TO DO >> In the listing below, find every line containing "starting" and copy it out.

DATASET CONTENT >>
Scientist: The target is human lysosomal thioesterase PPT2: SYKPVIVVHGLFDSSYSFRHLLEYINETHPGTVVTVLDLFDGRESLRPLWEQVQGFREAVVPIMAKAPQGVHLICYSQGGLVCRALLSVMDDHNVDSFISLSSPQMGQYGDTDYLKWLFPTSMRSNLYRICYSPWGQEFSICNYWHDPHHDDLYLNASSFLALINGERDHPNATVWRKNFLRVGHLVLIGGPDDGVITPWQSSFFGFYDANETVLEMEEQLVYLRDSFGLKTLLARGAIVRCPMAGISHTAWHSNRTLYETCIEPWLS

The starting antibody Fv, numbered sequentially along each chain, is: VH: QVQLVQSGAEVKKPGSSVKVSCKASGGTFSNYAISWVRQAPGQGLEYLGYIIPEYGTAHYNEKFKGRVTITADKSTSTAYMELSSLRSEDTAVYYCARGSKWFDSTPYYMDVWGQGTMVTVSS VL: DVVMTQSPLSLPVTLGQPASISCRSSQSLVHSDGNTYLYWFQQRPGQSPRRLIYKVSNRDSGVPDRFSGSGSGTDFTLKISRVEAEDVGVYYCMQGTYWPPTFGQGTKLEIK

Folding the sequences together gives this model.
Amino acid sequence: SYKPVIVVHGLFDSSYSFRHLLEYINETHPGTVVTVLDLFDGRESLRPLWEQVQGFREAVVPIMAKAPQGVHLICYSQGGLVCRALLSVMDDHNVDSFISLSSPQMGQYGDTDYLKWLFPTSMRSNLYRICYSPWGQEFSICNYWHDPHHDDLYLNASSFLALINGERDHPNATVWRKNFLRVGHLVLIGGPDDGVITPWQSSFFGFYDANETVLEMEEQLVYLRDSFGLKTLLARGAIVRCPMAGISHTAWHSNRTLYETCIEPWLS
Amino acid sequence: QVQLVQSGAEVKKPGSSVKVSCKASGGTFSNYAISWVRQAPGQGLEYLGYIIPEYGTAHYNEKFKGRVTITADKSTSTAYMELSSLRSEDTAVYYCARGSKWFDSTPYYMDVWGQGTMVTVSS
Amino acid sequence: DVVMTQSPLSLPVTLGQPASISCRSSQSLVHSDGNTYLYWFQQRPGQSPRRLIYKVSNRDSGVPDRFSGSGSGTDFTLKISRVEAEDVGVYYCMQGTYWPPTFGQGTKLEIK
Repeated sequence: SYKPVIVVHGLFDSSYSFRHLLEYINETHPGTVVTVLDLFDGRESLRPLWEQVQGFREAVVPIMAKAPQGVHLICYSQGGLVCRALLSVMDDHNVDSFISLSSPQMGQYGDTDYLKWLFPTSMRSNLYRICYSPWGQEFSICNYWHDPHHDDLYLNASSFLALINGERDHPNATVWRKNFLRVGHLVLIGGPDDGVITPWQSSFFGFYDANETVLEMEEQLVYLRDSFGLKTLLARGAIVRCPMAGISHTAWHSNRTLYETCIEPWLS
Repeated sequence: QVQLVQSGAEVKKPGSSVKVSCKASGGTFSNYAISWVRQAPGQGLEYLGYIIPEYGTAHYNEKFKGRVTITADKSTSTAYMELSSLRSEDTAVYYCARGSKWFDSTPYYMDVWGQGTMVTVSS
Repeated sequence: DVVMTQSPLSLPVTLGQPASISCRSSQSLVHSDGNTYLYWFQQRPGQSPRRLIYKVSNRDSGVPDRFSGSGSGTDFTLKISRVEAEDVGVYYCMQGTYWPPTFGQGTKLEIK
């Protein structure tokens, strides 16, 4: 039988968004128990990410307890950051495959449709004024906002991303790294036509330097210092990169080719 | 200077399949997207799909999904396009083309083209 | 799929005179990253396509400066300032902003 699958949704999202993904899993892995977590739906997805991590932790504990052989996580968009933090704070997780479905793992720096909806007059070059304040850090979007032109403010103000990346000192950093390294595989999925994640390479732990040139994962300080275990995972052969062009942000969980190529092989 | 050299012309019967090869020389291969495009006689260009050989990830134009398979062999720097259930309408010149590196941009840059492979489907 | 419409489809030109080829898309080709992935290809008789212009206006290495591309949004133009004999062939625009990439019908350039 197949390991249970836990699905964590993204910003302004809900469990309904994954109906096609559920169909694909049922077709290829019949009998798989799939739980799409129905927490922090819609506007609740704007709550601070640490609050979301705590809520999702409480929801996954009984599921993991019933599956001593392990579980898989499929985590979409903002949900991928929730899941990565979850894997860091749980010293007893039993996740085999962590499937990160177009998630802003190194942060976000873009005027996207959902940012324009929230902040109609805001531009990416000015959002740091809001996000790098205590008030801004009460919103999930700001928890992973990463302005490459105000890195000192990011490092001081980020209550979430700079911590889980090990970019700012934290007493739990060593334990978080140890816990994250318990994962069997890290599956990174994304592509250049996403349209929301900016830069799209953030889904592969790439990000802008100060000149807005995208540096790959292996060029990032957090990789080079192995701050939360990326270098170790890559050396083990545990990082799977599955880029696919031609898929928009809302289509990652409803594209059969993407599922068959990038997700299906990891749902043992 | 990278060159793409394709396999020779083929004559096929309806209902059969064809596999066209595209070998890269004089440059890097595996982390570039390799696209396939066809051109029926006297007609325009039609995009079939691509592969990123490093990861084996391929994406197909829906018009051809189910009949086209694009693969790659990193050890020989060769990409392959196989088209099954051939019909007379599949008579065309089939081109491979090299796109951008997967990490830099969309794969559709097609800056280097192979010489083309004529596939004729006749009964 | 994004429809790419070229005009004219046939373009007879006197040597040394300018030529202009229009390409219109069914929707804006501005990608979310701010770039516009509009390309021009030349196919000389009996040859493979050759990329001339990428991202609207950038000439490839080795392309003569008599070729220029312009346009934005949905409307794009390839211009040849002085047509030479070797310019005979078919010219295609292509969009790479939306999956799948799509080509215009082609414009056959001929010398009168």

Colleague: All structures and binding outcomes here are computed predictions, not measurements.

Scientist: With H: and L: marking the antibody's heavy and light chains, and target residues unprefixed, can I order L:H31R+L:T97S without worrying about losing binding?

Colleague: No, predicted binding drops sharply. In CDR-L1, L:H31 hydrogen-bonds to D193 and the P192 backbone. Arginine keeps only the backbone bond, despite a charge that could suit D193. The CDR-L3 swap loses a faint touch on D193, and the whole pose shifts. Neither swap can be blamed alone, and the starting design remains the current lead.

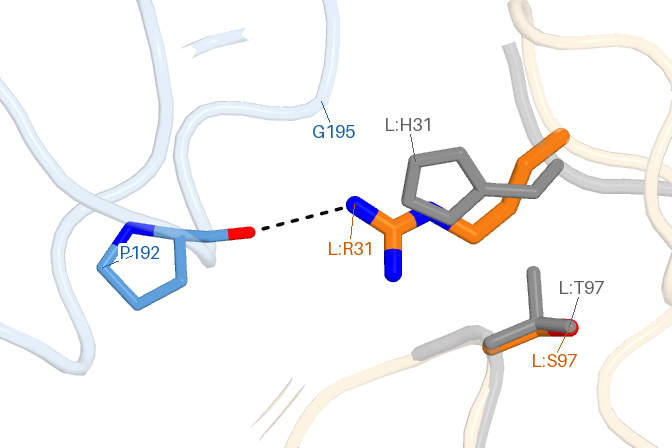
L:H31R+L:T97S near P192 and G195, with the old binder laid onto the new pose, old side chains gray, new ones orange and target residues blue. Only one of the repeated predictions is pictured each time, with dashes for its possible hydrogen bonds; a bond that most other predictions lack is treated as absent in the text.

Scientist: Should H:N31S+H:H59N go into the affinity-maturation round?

SOLUTION FOR THIS TASK >>
The starting antibody Fv, numbered sequentially along each chain, is: VH: QVQLVQSGAEVKKPGSSVKVSCKASGGTFSNYAISWVRQAPGQGLEYLGYIIPEYGTAHYNEKFKGRVTITADKSTSTAYMELSSLRSEDTAVYYCARGSKWFDSTPYYMDVWGQGTMVTVSS VL: DVVMTQSPLSLPVTLGQPASISCRSSQSLVHSDGNTYLYWFQQRPGQSPRRLIYKVSNRDSGVPDRFSGSGSGTDFTLKISRVEAEDVGVYYCMQGTYWPPTFGQGTKLEIK
Colleague: No, predicted binding drops sharply. In CDR-L1, L:H31 hydrogen-bonds to D193 and the P192 backbone. Arginine keeps only the backbone bond, despite a charge that could suit D193. The CDR-L3 swap loses a faint touch on D193, and the whole pose shifts. Neither swap can be blamed alone, and the starting design remains the current lead.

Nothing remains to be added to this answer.